Подошла маршрутка, мы уселись и, как всегда, стали трещать о всякой ерунде. Как бы ни бесила меня Килька, с ней можно говорить обо всем, она найдет что ответить кроме бессвязных междометий. Если я когда-нибудь ее убью, голову придется сохранить, а то совсем будет поболтать не с кем.
– …А если тебе, например, снится кошмар, такой, что просыпаешься в холодном поту с адским сердцебиением – значит, у тебя тупо тахикардия. А видеоряд уже мозг подкинул на фоне симптомов.
– То есть сперва сердцебиение, а потом кошмар?
– Ага.
– А если снится какая-нибудь фигня, не вызывающая эмоций?
– Разве так бывает?
– Фигня-то? Да только она и бывает!
– Нет, но чтобы совсем без эмоций…
– А я тебе расскажу. Мне снилось, что мы с тобой так же едем в маршрутке, нас окликает какой-то мужик и просит передать за проезд. Я отдаю деньги водителю и выхожу не на своей остановке. Знаю, что не моя, а все равно выхожу! Ты из маршрутки орешь – мне пофиг. Вот вообще никаких эмоций! Мне даже не любопытно, чего это я. Выхожу, пересаживаюсь на другой автобус и еду-еду, наверное, целую вечность. Приезжаю в какую-то богом забытую деревню с покосившимися домами, выхожу на остановке – а там ты. Стоишь как дура, в парадной форме и с пирогом, и поешь «С днем рождения, тебя!».
Ржем.
– Ну вот, а говоришь «Никаких эмоций»! Это сколько ж ты ехала?!
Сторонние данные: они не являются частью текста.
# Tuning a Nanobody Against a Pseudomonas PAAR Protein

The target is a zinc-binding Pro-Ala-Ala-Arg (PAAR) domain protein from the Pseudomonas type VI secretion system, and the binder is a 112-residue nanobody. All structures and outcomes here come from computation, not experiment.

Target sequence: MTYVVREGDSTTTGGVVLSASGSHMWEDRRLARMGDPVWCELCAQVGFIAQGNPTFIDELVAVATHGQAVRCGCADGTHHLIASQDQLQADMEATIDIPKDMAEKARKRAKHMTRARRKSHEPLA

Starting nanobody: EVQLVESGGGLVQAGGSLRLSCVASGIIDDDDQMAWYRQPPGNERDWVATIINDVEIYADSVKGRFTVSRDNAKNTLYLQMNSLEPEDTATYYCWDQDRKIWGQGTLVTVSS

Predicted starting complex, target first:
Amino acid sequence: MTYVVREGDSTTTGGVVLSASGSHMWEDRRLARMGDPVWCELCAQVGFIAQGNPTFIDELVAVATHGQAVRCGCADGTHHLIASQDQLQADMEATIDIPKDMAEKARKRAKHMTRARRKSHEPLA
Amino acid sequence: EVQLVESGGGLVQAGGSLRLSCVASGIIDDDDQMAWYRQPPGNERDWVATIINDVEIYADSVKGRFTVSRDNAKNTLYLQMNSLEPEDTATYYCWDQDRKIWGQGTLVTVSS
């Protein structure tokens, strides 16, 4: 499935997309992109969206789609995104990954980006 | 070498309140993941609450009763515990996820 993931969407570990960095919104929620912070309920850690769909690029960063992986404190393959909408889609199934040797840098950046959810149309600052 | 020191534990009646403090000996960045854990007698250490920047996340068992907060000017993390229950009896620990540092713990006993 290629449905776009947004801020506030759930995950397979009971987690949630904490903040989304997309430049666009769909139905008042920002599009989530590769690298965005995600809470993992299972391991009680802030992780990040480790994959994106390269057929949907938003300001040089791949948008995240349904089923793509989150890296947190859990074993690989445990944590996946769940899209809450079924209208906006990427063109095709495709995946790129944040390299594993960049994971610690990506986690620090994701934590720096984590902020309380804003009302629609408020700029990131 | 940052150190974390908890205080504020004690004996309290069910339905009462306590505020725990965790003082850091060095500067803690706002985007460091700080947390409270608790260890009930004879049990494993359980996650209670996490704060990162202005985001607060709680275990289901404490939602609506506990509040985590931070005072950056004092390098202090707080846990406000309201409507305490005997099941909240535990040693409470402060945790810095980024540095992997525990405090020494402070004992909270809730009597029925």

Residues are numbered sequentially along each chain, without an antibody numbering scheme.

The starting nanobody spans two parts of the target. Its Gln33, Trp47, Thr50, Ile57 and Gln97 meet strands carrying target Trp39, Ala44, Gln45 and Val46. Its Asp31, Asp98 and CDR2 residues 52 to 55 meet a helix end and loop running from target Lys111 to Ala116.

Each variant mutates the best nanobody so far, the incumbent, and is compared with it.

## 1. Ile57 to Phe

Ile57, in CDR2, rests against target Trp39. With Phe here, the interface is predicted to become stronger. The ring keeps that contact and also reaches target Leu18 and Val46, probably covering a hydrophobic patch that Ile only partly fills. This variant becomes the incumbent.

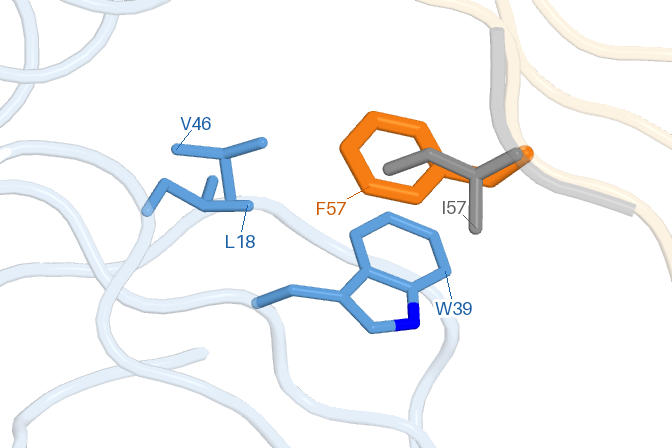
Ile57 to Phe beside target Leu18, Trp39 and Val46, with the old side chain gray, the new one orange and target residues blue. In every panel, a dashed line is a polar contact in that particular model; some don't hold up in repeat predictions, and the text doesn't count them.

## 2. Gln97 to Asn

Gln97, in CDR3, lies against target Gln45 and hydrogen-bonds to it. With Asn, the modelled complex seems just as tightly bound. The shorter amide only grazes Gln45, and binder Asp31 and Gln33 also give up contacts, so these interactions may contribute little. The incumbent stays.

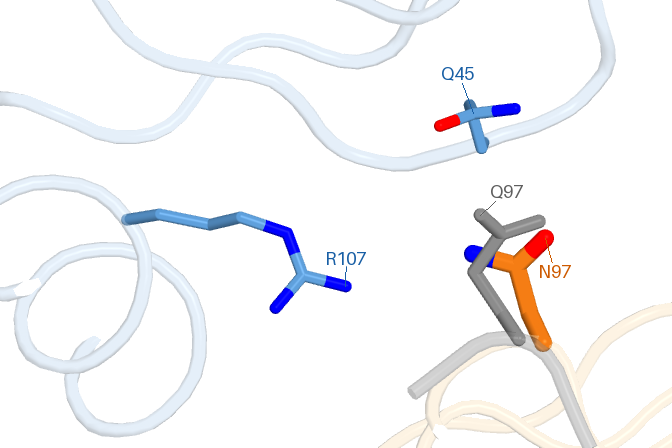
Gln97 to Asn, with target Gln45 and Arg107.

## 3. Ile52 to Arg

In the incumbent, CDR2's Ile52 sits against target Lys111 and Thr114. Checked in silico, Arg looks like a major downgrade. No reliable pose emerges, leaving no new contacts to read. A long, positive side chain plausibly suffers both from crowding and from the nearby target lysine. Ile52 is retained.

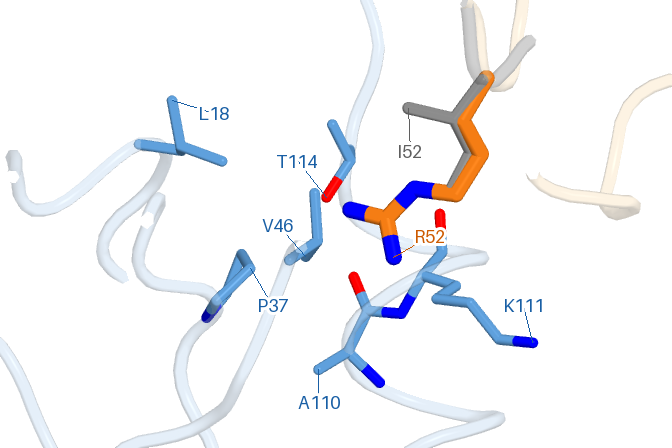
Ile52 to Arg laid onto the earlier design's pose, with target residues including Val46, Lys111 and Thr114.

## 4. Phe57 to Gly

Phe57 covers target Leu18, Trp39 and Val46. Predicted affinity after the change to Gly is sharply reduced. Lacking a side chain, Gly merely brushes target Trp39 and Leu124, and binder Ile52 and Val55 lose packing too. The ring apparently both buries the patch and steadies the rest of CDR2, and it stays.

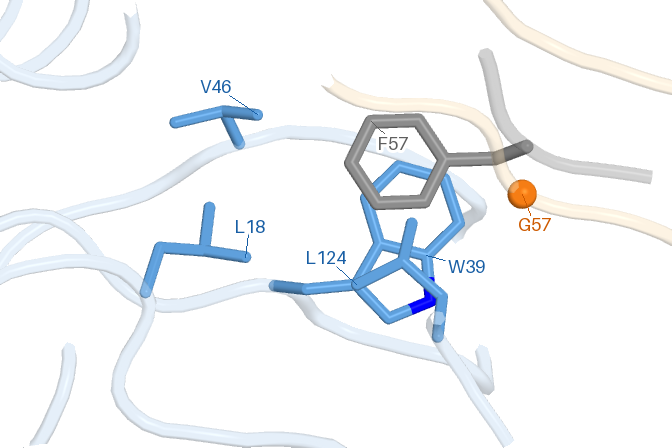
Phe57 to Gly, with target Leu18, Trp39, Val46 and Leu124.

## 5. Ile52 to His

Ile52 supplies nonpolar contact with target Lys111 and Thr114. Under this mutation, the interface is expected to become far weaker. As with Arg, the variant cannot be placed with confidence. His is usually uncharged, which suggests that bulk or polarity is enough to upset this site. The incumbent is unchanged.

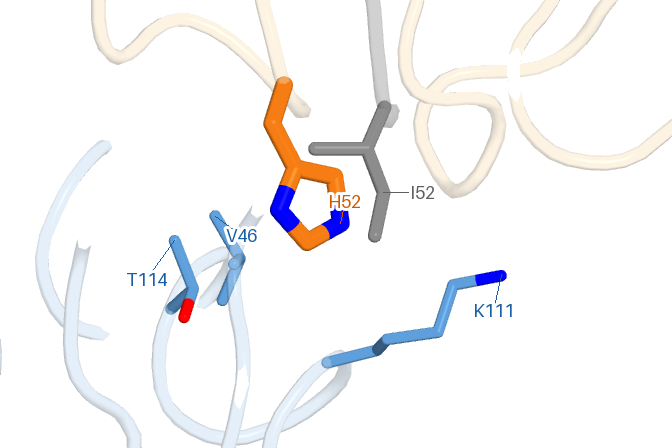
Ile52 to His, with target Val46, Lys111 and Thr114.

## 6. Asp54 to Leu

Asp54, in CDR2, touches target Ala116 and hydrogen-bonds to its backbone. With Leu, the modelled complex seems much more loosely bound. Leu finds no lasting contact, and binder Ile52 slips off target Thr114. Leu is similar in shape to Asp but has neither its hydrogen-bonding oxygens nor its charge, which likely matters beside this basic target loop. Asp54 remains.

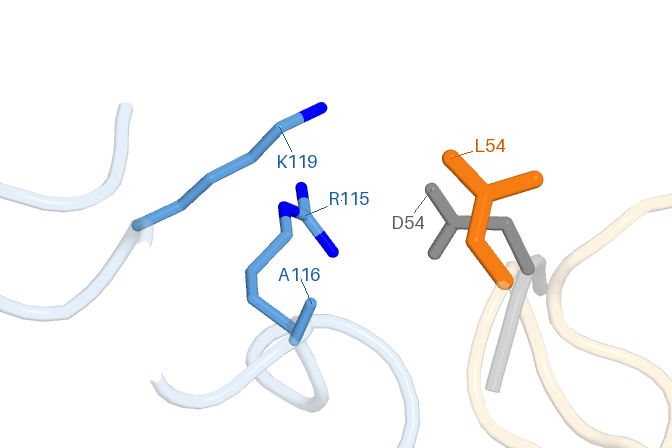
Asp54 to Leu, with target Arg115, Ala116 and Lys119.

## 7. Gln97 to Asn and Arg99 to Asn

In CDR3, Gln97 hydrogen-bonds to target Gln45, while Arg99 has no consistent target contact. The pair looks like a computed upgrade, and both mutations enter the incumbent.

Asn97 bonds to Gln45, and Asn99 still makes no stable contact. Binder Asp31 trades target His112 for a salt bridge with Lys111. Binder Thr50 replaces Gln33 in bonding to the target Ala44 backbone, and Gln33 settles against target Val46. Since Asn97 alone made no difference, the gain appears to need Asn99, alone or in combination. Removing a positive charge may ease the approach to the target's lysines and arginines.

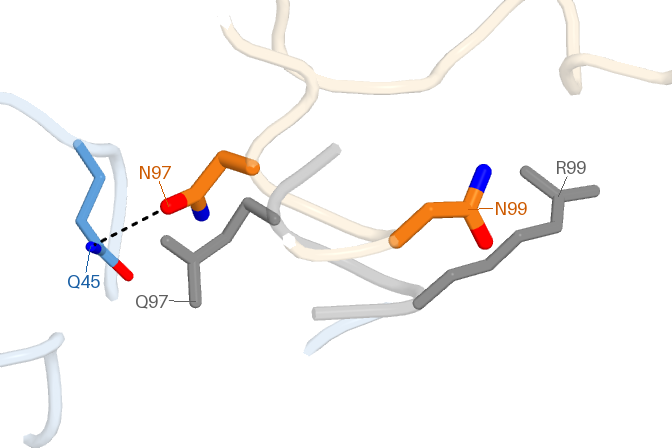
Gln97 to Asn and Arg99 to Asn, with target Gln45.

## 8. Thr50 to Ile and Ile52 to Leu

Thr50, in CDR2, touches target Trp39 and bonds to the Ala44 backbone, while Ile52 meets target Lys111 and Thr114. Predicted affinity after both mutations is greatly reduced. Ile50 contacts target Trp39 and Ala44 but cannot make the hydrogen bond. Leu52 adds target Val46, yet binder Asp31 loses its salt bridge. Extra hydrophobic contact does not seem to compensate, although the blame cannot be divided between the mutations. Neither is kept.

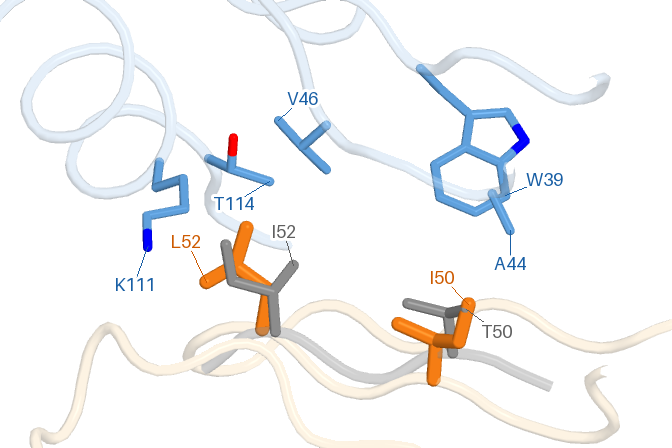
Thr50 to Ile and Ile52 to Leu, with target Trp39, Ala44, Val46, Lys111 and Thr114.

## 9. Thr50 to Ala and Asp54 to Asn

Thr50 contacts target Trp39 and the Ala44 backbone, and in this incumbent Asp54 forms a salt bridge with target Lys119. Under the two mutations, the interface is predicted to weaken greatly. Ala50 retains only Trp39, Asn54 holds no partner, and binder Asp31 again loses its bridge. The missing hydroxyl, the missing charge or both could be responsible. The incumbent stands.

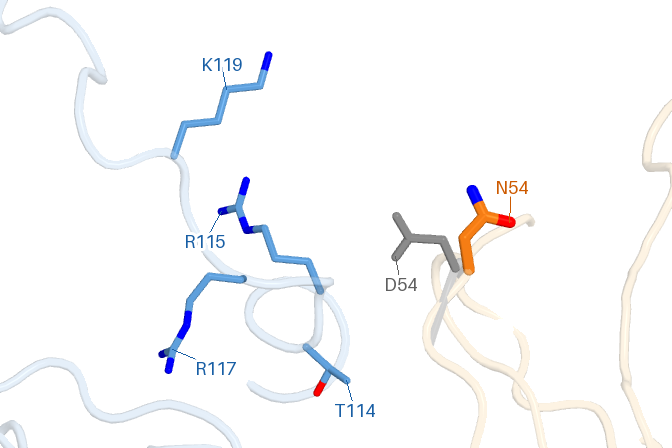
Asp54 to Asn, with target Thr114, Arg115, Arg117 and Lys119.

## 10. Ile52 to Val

– До-олго. У меня днюха в феврале.
– Девочки, передайте за проезд… – Тот дядька так и не понял, что такого смешного он сказал.
Килька взяла деньги, подошла к водителю, отдала. Маршрутка остановилась, открылась автоматическая дверь. Килька сказала «Спасибо» – и выпрыгнула не на своей остановке.
Я проехала еще метров двести, прежде чем поняла, что произошло. Я подскочила к водителю, он без слов остановился и распахнул дверь: на этом маршруте короткие остановки. Я выбежала и рванула назад, туда, где вышла Килька.
Я бежала по узкому тротуару, впереди была разрытая дорога, пара припаркованных машин, здоровенное гнутое дерево и еще куча всего, что мешало мне увидеть Кильку. Двести метров я преодолела за несколько секунд и успела вскочить в автобус. Надеюсь, это тот?
Килька сидела в салоне как ни в чем не бывало. Лицо у нее было совершенно стеклянное.
– Кать?
Ноль эмоций. Килька смотрела будто внутрь себя, чуть вверх, спокойно и расслабленно. Так старушки, замученные бессонницей, спят с открытыми глазами.
– Ка-ать? Говорила: не сиди всю ночь в игрушках своих дурацких!
В другое время она бы сказала «Ничего они не дурацкие» и показала бы мне своих новых драконов или что там еще у нее в телефоне водится. Но она молчала. Я встряхнула ее за плечо – никакой реакции.